To better understand the need for handover prediction, let us consider an
actual deployment case and rapidly overview the service management operations
that the SOMA-based middleware performs in response to a client change of
locality. Let us suppose a user roams from DomainA to DomainB in Figure 1 while
she is receiving her personalized multimedia flow. Depending on the handover
strategy of the underlying communication layer, the user
device is transparently deassociated from the origin wireless cell and
associated to the destination one when either it completely loses the origin
signal or it is still in the overlapping coverage area between the two cells.

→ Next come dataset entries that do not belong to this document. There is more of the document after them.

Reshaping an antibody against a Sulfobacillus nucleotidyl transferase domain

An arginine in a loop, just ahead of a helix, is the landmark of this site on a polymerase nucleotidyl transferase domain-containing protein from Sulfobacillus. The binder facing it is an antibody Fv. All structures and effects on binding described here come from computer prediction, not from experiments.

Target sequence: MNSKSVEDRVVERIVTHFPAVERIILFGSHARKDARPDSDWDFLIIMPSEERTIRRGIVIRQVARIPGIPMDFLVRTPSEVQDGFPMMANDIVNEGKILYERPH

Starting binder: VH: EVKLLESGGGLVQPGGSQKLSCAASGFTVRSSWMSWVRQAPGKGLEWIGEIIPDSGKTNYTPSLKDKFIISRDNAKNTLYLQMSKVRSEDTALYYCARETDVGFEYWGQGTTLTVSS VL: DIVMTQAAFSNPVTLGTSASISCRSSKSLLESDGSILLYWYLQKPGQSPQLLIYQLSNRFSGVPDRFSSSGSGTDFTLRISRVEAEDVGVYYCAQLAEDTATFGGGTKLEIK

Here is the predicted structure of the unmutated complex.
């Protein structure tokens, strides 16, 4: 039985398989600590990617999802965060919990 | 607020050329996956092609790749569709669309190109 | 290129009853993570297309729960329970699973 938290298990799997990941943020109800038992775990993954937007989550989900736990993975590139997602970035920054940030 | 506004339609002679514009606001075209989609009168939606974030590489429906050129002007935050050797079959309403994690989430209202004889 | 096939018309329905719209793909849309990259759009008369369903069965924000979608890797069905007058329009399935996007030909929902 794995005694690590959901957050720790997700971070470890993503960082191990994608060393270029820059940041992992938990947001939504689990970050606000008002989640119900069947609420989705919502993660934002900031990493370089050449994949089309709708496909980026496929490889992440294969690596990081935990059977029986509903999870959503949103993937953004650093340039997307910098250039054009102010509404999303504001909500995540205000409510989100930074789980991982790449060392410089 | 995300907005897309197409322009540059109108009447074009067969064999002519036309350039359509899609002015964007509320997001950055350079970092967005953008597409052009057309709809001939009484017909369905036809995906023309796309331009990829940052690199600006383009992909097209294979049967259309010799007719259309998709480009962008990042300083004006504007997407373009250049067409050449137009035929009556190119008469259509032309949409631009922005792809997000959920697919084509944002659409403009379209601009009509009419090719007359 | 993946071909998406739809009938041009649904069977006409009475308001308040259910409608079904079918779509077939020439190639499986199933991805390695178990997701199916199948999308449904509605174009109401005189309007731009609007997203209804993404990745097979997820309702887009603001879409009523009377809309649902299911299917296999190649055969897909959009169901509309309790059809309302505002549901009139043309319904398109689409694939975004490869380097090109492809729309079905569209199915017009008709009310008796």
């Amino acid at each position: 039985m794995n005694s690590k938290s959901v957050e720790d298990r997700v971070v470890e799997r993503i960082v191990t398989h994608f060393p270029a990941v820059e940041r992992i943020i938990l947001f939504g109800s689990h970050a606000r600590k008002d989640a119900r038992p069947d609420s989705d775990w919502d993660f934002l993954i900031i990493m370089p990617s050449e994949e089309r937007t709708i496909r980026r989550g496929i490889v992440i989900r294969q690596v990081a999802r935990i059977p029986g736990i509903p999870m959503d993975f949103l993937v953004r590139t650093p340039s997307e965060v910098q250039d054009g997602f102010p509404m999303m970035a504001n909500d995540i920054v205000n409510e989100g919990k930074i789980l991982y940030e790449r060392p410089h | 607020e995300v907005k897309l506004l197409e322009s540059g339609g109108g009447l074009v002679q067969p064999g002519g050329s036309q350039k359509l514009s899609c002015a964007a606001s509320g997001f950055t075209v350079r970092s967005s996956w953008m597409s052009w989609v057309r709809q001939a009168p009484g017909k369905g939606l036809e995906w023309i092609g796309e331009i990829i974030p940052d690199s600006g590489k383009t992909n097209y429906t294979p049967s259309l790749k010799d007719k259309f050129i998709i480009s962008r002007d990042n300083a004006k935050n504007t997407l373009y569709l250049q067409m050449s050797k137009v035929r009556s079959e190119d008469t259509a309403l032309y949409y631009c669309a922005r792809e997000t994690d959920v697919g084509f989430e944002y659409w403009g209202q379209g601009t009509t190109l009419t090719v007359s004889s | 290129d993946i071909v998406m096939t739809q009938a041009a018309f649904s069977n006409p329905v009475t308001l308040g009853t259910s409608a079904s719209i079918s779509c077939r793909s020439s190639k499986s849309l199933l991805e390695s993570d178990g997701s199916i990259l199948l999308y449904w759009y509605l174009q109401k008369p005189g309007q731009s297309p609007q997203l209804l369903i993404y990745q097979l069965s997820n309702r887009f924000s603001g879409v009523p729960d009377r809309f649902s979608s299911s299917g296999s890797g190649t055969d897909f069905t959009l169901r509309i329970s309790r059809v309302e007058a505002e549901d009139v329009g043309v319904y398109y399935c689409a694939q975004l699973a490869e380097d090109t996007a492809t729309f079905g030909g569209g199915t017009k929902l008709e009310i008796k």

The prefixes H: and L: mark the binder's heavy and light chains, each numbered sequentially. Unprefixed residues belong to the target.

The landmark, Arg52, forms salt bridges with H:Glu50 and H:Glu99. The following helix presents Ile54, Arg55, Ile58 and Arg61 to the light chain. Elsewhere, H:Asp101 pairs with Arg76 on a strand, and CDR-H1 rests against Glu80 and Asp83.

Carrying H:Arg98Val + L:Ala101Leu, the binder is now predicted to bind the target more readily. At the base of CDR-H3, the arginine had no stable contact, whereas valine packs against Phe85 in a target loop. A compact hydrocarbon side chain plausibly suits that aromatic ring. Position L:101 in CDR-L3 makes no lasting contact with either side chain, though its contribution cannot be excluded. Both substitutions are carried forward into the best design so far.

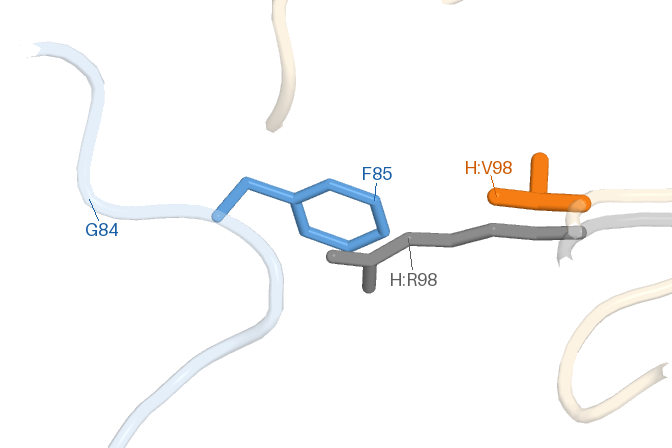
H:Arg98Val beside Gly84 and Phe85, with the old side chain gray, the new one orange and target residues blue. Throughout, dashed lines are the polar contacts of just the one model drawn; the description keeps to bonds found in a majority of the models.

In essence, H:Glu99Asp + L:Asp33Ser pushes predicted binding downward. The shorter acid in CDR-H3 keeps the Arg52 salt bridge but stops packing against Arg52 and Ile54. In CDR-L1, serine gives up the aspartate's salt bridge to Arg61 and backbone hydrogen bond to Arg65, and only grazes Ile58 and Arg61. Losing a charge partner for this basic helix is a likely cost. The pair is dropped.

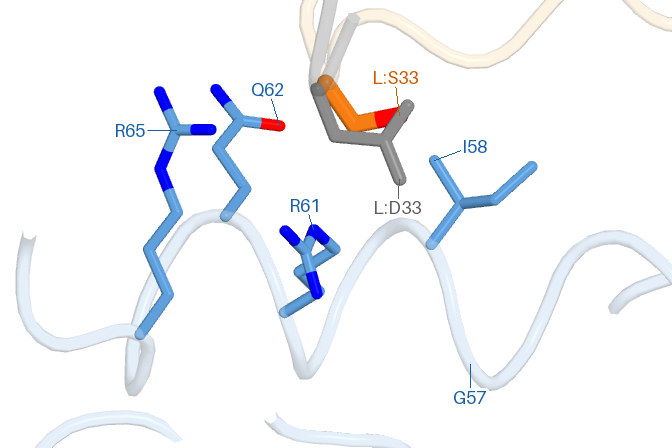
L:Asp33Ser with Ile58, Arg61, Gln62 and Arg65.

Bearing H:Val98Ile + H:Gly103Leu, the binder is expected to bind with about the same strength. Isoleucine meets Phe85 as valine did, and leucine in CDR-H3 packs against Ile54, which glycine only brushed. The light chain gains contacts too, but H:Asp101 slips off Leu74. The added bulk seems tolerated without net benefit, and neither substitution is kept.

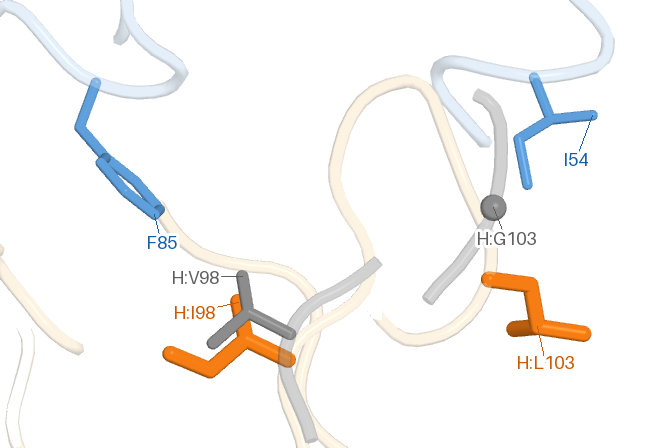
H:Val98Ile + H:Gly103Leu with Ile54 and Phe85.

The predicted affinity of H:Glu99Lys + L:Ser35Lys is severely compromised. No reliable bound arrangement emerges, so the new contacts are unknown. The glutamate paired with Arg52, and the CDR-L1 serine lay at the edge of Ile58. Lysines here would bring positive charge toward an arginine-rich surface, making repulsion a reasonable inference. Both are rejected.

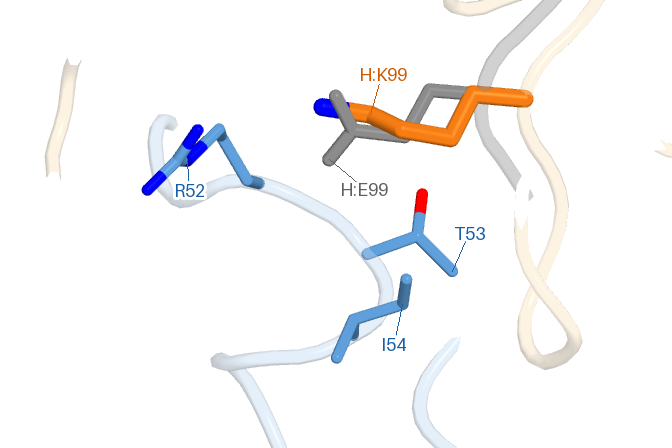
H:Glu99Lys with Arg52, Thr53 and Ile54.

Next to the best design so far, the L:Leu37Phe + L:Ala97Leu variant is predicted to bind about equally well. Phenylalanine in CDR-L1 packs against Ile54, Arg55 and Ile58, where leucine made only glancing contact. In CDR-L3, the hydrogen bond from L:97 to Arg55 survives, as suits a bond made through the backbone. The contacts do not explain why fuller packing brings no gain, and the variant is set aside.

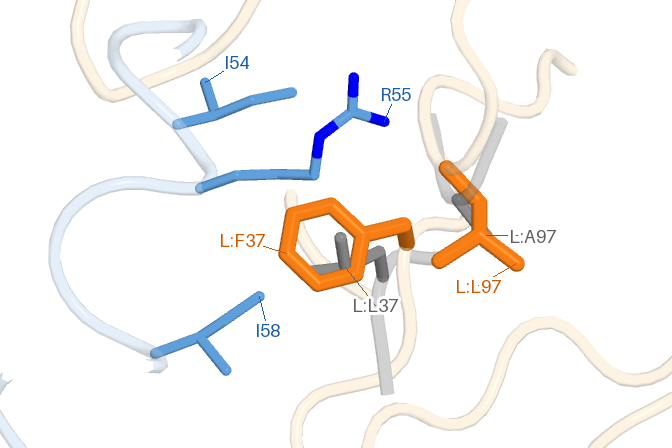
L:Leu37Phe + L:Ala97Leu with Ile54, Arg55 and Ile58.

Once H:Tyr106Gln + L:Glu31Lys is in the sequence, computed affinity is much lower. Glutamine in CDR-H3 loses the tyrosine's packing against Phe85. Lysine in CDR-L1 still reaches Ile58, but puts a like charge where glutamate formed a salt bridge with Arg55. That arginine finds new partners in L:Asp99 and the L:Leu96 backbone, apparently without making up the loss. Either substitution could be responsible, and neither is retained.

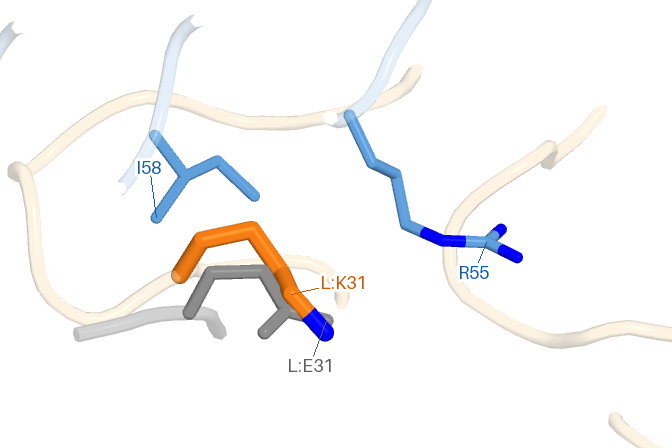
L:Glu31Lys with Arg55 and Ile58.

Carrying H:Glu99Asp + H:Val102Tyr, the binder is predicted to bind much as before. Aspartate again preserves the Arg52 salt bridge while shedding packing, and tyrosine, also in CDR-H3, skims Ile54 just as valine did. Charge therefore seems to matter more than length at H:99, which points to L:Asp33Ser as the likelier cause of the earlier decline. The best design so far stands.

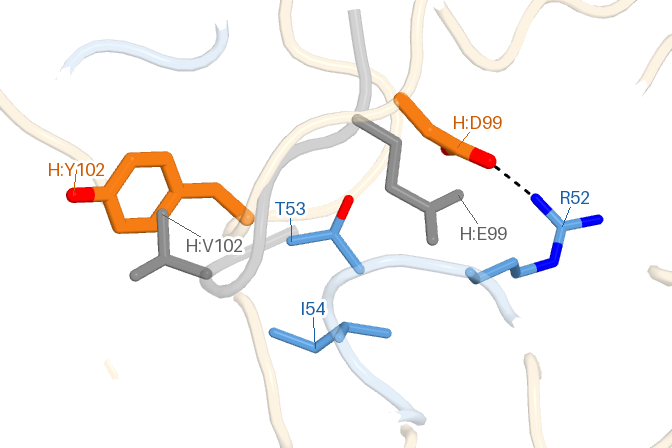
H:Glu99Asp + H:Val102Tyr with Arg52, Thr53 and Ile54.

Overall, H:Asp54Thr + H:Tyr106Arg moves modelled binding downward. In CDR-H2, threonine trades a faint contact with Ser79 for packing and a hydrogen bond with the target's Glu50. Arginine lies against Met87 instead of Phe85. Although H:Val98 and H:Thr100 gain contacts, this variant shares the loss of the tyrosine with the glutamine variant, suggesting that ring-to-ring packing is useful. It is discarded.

In any case, before the communication-level handover completes, our middleware
should migrate the shadow proxy to the destination domain, and there the proxy
should instantiate/configure the needed local middleware components and should
reconnect to the server (or to an equivalent local replica of it), before being
capable of serving its client again. Also in presence of a correctly anticipated
proxy migration, the above operations can produce a temporary streaming
suspension if not integrated with a pre-fetched streaming buffer of suitable size
at the client side. Our solution for predictive RSSI-based management
of client-side buffers has the two-fold goal of minimizing the buffer size
requirements and of performing buffer pre-fetch operations only when strictly
needed, i.e., before an actual client handover.